BRIEF: In your copy, leave out the pictures and repeat the entries below exactly.

RECORDS SHOWN:

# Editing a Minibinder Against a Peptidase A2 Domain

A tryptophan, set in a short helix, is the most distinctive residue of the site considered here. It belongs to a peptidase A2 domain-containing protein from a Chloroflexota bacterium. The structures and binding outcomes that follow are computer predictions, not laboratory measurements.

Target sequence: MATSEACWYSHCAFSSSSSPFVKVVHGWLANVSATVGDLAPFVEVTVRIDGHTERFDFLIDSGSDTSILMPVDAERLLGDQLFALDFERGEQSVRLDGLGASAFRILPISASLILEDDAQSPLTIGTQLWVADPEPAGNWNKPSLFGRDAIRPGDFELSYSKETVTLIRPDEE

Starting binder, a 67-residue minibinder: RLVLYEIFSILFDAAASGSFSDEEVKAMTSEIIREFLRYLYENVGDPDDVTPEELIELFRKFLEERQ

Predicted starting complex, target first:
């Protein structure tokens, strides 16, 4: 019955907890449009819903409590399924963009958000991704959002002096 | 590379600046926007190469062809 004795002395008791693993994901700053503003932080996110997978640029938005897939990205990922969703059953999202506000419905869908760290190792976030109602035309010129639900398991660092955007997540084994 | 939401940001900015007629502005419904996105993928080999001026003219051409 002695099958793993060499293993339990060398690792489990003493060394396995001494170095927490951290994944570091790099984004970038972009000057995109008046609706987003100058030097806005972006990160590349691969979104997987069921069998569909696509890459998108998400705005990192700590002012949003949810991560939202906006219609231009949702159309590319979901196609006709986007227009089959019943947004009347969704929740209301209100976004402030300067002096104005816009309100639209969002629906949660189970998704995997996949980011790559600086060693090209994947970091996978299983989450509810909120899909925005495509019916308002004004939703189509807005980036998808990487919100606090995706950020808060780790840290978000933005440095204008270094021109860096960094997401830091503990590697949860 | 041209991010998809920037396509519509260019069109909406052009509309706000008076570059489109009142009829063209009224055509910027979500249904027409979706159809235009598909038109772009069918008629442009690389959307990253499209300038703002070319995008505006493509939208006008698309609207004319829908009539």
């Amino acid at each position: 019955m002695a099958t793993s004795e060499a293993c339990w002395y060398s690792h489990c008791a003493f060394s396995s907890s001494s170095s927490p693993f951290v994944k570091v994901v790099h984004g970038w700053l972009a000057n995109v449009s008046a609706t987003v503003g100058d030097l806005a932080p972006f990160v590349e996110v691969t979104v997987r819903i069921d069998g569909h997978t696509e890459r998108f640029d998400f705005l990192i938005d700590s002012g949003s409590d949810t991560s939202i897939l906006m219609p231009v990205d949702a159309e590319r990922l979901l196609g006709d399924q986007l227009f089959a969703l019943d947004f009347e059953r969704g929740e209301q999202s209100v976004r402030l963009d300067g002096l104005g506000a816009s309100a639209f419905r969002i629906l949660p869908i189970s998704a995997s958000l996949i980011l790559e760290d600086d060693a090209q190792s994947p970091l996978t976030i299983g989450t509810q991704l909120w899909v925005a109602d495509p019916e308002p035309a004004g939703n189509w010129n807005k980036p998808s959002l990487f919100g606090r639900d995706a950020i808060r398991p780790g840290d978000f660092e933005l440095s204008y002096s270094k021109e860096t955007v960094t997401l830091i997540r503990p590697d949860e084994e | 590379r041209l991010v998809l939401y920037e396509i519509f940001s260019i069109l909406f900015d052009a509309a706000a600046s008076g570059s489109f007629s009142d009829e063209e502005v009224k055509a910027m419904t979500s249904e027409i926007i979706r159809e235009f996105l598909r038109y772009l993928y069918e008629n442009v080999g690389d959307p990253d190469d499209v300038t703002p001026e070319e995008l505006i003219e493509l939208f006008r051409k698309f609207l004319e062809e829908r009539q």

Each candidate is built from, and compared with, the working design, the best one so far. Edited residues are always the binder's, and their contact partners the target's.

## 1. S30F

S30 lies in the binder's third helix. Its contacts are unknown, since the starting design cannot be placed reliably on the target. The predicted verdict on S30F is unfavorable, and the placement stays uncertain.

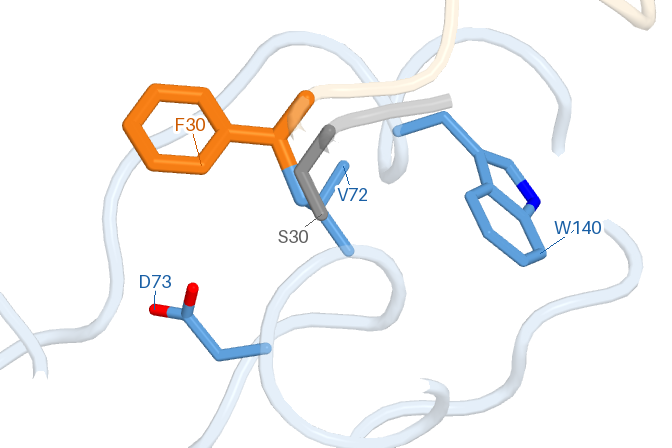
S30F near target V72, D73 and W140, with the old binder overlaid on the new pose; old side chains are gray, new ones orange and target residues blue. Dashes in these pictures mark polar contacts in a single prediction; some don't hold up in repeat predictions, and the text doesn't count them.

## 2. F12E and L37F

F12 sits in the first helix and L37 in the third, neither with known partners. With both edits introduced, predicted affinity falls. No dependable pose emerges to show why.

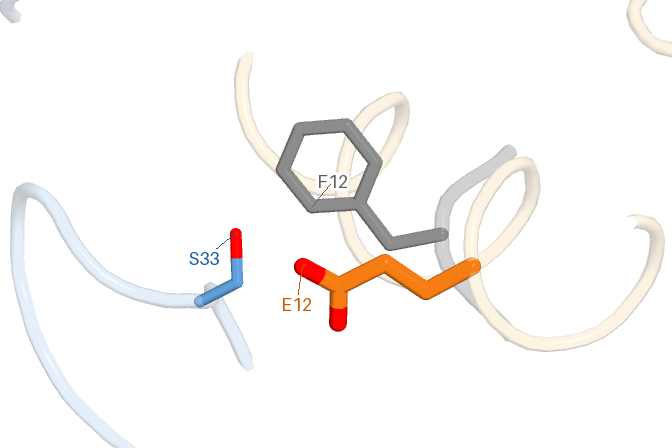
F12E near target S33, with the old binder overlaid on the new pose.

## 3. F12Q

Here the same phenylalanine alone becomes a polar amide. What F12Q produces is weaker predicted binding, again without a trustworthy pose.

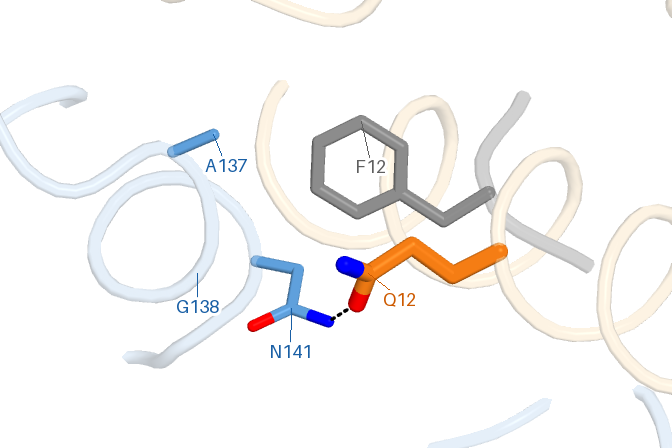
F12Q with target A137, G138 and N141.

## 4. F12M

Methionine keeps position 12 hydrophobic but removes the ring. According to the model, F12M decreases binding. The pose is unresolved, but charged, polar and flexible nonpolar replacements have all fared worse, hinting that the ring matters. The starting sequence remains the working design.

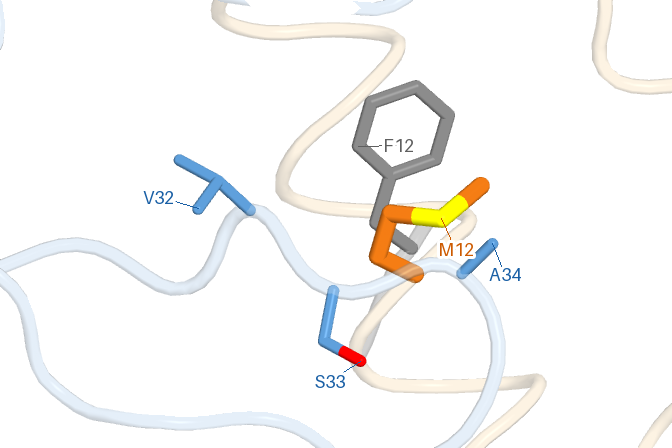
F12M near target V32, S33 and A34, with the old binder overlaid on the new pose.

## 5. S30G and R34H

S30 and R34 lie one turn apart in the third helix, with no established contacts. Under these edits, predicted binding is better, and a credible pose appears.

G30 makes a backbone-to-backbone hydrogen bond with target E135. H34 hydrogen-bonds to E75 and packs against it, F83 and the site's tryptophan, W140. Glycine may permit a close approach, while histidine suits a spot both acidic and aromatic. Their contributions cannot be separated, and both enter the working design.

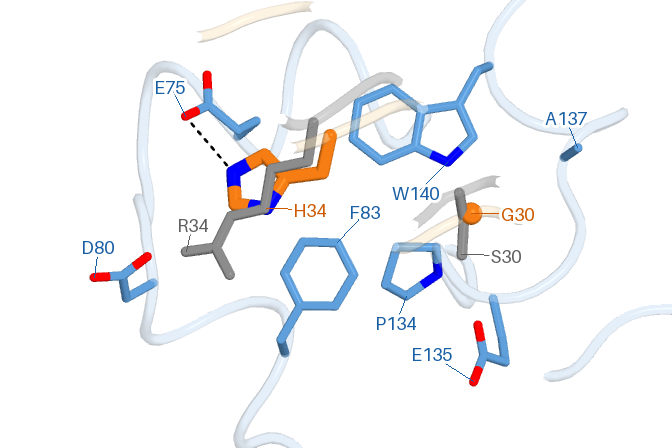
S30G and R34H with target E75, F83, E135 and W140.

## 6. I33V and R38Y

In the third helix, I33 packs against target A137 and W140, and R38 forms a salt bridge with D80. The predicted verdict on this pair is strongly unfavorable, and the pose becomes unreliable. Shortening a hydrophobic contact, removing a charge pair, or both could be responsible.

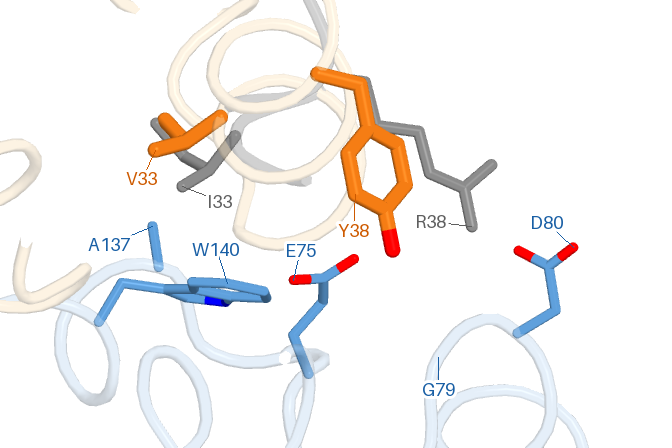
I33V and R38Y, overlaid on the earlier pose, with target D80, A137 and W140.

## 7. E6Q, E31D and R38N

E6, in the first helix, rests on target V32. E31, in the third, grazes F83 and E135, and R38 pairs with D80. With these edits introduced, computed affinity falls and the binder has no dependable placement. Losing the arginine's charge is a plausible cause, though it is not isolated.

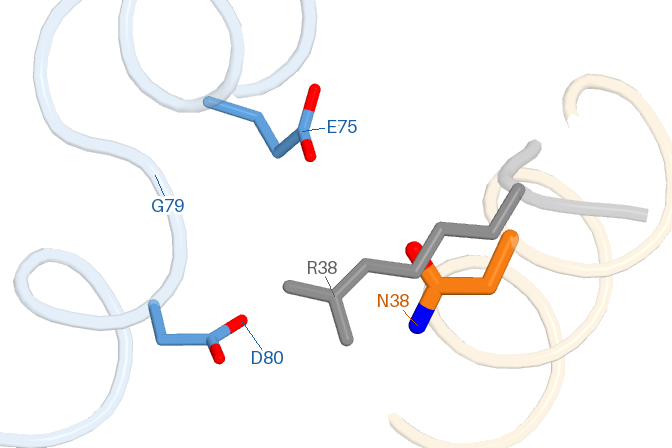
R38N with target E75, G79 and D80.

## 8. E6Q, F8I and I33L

EXPECTED ANSWER:
# Editing a Minibinder Against a Peptidase A2 Domain

A tryptophan, set in a short helix, is the most distinctive residue of the site considered here. It belongs to a peptidase A2 domain-containing protein from a Chloroflexota bacterium. The structures and binding outcomes that follow are computer predictions, not laboratory measurements.

Target sequence: MATSEACWYSHCAFSSSSSPFVKVVHGWLANVSATVGDLAPFVEVTVRIDGHTERFDFLIDSGSDTSILMPVDAERLLGDQLFALDFERGEQSVRLDGLGASAFRILPISASLILEDDAQSPLTIGTQLWVADPEPAGNWNKPSLFGRDAIRPGDFELSYSKETVTLIRPDEE

Starting binder, a 67-residue minibinder: RLVLYEIFSILFDAAASGSFSDEEVKAMTSEIIREFLRYLYENVGDPDDVTPEELIELFRKFLEERQ

Predicted starting complex, target first:
């Protein structure tokens, strides 16, 4: 019955907890449009819903409590399924963009958000991704959002002096 | 590379600046926007190469062809 004795002395008791693993994901700053503003932080996110997978640029938005897939990205990922969703059953999202506000419905869908760290190792976030109602035309010129639900398991660092955007997540084994 | 939401940001900015007629502005419904996105993928080999001026003219051409 002695099958793993060499293993339990060398690792489990003493060394396995001494170095927490951290994944570091790099984004970038972009000057995109008046609706987003100058030097806005972006990160590349691969979104997987069921069998569909696509890459998108998400705005990192700590002012949003949810991560939202906006219609231009949702159309590319979901196609006709986007227009089959019943947004009347969704929740209301209100976004402030300067002096104005816009309100639209969002629906949660189970998704995997996949980011790559600086060693090209994947970091996978299983989450509810909120899909925005495509019916308002004004939703189509807005980036998808990487919100606090995706950020808060780790840290978000933005440095204008270094021109860096960094997401830091503990590697949860 | 041209991010998809920037396509519509260019069109909406052009509309706000008076570059489109009142009829063209009224055509910027979500249904027409979706159809235009598909038109772009069918008629442009690389959307990253499209300038703002070319995008505006493509939208006008698309609207004319829908009539």
């Amino acid at each position: 019955m002695a099958t793993s004795e060499a293993c339990w002395y060398s690792h489990c008791a003493f060394s396995s907890s001494s170095s927490p693993f951290v994944k570091v994901v790099h984004g970038w700053l972009a000057n995109v449009s008046a609706t987003v503003g100058d030097l806005a932080p972006f990160v590349e996110v691969t979104v997987r819903i069921d069998g569909h997978t696509e890459r998108f640029d998400f705005l990192i938005d700590s002012g949003s409590d949810t991560s939202i897939l906006m219609p231009v990205d949702a159309e590319r990922l979901l196609g006709d399924q986007l227009f089959a969703l019943d947004f009347e059953r969704g929740e209301q999202s209100v976004r402030l963009d300067g002096l104005g506000a816009s309100a639209f419905r969002i629906l949660p869908i189970s998704a995997s958000l996949i980011l790559e760290d600086d060693a090209q190792s994947p970091l996978t976030i299983g989450t509810q991704l909120w899909v925005a109602d495509p019916e308002p035309a004004g939703n189509w010129n807005k980036p998808s959002l990487f919100g606090r639900d995706a950020i808060r398991p780790g840290d978000f660092e933005l440095s204008y002096s270094k021109e860096t955007v960094t997401l830091i997540r503990p590697d949860e084994e | 590379r041209l991010v998809l939401y920037e396509i519509f940001s260019i069109l909406f900015d052009a509309a706000a600046s008076g570059s489109f007629s009142d009829e063209e502005v009224k055509a910027m419904t979500s249904e027409i926007i979706r159809e235009f996105l598909r038109y772009l993928y069918e008629n442009v080999g690389d959307p990253d190469d499209v300038t703002p001026e070319e995008l505006i003219e493509l939208f006008r051409k698309f609207l004319e062809e829908r009539q």

Each candidate is built from, and compared with, the working design, the best one so far. Edited residues are always the binder's, and their contact partners the target's.

## 1. S30F

S30 lies in the binder's third helix. Its contacts are unknown, since the starting design cannot be placed reliably on the target. The predicted verdict on S30F is unfavorable, and the placement stays uncertain.

S30F near target V72, D73 and W140, with the old binder overlaid on the new pose; old side chains are gray, new ones orange and target residues blue. Dashes in these pictures mark polar contacts in a single prediction; some don't hold up in repeat predictions, and the text doesn't count them.

## 2. F12E and L37F

F12 sits in the first helix and L37 in the third, neither with known partners. With both edits introduced, predicted affinity falls. No dependable pose emerges to show why.

F12E near target S33, with the old binder overlaid on the new pose.

## 3. F12Q

Here the same phenylalanine alone becomes a polar amide. What F12Q produces is weaker predicted binding, again without a trustworthy pose.

F12Q with target A137, G138 and N141.

## 4. F12M

Methionine keeps position 12 hydrophobic but removes the ring. According to the model, F12M decreases binding. The pose is unresolved, but charged, polar and flexible nonpolar replacements have all fared worse, hinting that the ring matters. The starting sequence remains the working design.

F12M near target V32, S33 and A34, with the old binder overlaid on the new pose.

## 5. S30G and R34H

S30 and R34 lie one turn apart in the third helix, with no established contacts. Under these edits, predicted binding is better, and a credible pose appears.

G30 makes a backbone-to-backbone hydrogen bond with target E135. H34 hydrogen-bonds to E75 and packs against it, F83 and the site's tryptophan, W140. Glycine may permit a close approach, while histidine suits a spot both acidic and aromatic. Their contributions cannot be separated, and both enter the working design.

S30G and R34H with target E75, F83, E135 and W140.

## 6. I33V and R38Y

In the third helix, I33 packs against target A137 and W140, and R38 forms a salt bridge with D80. The predicted verdict on this pair is strongly unfavorable, and the pose becomes unreliable. Shortening a hydrophobic contact, removing a charge pair, or both could be responsible.

I33V and R38Y, overlaid on the earlier pose, with target D80, A137 and W140.

## 7. E6Q, E31D and R38N

E6, in the first helix, rests on target V32. E31, in the third, grazes F83 and E135, and R38 pairs with D80. With these edits introduced, computed affinity falls and the binder has no dependable placement. Losing the arginine's charge is a plausible cause, though it is not isolated.

R38N with target E75, G79 and D80.

## 8. E6Q, F8I and I33L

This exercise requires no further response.